***** MATERIAL FOR THE TASK *****

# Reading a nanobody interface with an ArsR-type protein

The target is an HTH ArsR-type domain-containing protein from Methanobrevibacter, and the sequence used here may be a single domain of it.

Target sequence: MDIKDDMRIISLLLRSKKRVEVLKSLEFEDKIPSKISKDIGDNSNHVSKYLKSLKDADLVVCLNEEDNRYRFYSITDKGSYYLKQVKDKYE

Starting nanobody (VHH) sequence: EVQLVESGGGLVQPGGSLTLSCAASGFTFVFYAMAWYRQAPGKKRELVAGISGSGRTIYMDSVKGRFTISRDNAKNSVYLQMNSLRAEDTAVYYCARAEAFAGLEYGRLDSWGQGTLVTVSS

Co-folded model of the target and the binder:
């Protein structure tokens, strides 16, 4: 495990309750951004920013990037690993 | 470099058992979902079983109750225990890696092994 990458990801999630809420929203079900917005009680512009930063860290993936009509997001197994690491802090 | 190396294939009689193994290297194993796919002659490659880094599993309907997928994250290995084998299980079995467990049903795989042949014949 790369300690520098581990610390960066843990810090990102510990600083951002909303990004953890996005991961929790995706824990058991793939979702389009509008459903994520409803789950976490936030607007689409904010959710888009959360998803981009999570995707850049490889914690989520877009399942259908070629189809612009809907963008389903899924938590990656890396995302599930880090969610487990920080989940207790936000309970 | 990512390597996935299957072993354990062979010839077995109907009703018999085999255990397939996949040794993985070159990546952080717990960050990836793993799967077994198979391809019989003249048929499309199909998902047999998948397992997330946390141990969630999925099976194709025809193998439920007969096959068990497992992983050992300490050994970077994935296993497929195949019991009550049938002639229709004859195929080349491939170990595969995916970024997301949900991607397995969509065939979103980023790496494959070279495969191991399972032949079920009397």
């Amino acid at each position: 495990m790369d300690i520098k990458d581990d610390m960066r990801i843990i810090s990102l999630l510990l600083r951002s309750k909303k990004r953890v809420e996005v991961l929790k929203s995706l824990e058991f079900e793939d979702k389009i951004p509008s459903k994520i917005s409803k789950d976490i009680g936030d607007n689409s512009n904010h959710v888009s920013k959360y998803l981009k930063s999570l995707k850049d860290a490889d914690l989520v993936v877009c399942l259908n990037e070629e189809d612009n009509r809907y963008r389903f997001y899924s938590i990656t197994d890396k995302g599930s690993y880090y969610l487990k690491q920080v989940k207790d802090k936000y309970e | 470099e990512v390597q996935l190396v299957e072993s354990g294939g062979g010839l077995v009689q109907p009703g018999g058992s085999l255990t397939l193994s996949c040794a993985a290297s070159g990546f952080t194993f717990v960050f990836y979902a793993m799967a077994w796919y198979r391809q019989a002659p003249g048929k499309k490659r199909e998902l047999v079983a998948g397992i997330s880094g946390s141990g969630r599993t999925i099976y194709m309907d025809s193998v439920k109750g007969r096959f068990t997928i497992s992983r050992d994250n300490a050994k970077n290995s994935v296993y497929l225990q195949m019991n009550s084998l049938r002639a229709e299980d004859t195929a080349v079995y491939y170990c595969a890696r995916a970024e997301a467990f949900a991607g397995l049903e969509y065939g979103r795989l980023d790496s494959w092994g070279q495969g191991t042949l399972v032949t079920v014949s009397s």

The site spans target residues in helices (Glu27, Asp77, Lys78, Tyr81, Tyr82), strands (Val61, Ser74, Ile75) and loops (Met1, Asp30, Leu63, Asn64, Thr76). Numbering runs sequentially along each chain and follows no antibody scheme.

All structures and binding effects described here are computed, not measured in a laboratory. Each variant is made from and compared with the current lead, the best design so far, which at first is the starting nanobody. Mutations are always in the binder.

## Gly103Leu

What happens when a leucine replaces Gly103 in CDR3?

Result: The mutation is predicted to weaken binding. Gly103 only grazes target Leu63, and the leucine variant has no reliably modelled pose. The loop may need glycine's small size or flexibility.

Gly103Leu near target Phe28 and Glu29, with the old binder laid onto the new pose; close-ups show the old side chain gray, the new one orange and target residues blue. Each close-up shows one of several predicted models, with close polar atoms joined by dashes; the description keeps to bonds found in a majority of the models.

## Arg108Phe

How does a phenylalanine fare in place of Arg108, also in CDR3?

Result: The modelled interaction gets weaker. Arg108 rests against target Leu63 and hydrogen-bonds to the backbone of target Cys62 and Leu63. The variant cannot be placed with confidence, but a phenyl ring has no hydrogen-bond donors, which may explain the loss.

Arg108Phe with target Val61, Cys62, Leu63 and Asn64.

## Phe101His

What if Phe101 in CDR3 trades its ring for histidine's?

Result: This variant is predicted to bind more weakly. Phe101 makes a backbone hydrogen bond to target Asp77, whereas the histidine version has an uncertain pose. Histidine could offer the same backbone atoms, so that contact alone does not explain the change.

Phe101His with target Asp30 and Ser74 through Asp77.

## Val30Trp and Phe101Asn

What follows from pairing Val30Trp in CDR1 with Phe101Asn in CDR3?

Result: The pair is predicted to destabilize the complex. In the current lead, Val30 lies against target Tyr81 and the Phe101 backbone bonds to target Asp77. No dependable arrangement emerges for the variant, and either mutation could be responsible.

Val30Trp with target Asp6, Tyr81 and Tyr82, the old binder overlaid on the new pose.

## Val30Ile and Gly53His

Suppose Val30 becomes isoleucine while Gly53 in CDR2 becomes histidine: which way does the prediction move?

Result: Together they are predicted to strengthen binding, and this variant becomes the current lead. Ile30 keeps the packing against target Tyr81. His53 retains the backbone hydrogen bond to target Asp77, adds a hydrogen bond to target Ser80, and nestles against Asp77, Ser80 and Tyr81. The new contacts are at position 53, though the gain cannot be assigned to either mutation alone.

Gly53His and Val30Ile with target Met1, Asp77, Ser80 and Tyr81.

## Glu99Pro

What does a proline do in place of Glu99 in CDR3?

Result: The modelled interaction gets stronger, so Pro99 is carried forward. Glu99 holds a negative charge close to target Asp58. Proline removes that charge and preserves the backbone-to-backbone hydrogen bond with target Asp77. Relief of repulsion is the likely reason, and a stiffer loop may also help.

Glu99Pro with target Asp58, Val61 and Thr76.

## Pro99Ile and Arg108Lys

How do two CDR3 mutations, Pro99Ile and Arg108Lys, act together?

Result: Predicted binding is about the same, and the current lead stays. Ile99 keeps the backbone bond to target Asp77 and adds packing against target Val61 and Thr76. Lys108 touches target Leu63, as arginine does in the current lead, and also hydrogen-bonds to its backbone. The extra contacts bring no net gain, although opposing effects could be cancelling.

*****

Each line that holds the string "from" counts once. Give the total for the listing and nothing else.

3